The open access paper quoted here provides some insight into present attempts to change the regulatory classification of aging in the lab and the clinic: the prospect for meaningful progress in the science is real, but regulation is holding things back, which is why so many articles have appeared of late on whether or not aging is a disease.

The bureaucracy of what is and is not officially a disease is baroque and slow-moving, a many-faceted entity with areas of different importance depending on whether clinical medicine or research or translation or funding is being considered. There is considerable interest at the present time in doing something about that fact that aging is generally not accepted to be a treatable medical condition in most parts of the system that matter, which is to say those relating to the flow of money into early stage and translational research. That flow of money is tiny at this time; there is very little support for developing any of the clear paths towards treating aging as a medical condition, and this has a lot to do with regulatory barriers. If it is illegal to treat aging, none of the big for-profit concerns are going to go all in on building potential therapies, for example.

Aging is a complex continuous multifactorial process leading to loss of function and crystalizing into the many age-related diseases. Here, we explore the arguments for classifying aging as a disease in the context of the upcoming World Health Organization's (WHO)'s 11th International Statistical Classification of Diseases and Related Health Problems (ICD-11), expected to be finalized in 2018. We hypothesize that classifying aging as a disease will result in new approaches and business models for addressing aging as a treatable condition, which will lead to both economic and healthcare benefits for all stakeholders. Classification of aging as a disease may lead to more efficient allocation of resources by enabling funding bodies and other stakeholders to use quality-adjusted life years (QALYs) and healthy-years equivalent (HYE) as metrics when evaluating both research and clinical programs. We propose forming a Task Force to interface the WHO in order to develop a multidisciplinary framework for classifying aging as a disease

The recognition of a condition or a chronic process as a disease is an important milestone for the pharmaceutical industry, academic community, healthcare and insurance companies, policy makers,and individual, as the presence of a condition in disease nomenclature and classification greatly impacts the way it is treated, researched and reimbursed. However, achieving a satisfactory definition of disease is challenging, primarily due to the vague definitions of the state of health and disease.
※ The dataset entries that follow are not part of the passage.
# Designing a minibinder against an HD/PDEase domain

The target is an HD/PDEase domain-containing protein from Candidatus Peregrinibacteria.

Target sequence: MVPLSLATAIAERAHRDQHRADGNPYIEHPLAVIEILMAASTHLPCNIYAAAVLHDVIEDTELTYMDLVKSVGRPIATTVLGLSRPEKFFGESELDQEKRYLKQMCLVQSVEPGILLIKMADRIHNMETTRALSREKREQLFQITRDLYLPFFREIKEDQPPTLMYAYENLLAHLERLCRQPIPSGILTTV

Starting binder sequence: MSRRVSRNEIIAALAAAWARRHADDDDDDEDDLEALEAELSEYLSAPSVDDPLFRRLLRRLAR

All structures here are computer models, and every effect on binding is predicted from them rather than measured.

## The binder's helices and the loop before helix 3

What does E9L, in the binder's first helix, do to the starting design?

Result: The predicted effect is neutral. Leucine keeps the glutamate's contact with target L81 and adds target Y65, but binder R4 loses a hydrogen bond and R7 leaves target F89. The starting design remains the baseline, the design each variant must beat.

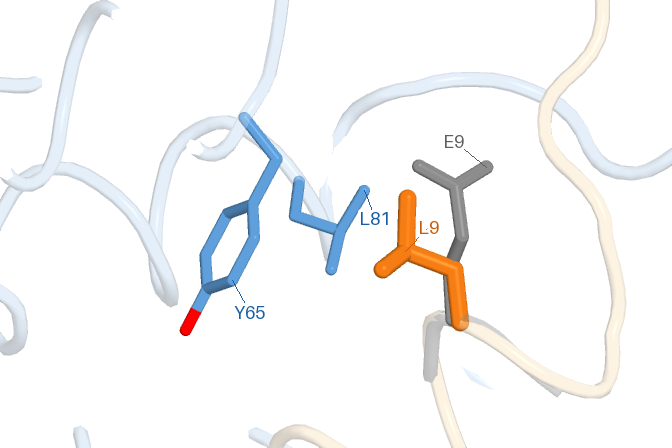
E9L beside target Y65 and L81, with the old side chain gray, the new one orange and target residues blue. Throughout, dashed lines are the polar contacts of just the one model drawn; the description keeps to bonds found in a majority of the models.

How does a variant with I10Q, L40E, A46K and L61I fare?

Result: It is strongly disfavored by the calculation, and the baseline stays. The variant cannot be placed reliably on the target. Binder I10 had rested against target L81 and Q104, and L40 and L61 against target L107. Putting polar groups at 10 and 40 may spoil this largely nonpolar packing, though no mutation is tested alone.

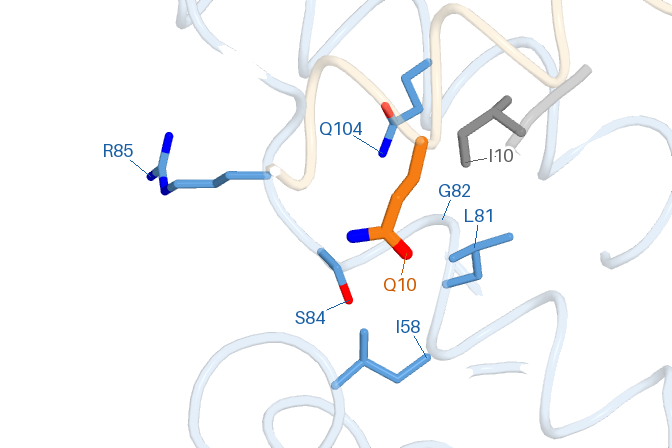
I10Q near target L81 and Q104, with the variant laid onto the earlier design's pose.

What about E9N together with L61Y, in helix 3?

Despite the growing abundance of biomarkers of aging, classifying aging as a disease will be challenging due to the absence of the "ideal norm." Despite significant effort from the academic and industry communities, sarcopenia is still not classified as a disease despite clear clinical and molecular representation and similarity with premature musculoskeletal aging and myotonic disorders. One approach to address this challenge is to assume an "ideal" disease-free physiological state at a certain age, for example, 25 years of age, and develop a set of interventions to keep the patients as close to that state as possible. Considering the WHO definition of health, it may be possible to agree on the optimal set of biomarkers that would be characteristic to the "state of complete physical, mental and social well-being, not merely the absence of infirmity" and agree on the physiological threshold after which the net totality of deviation of these biomarkers from norm can be considered a disease.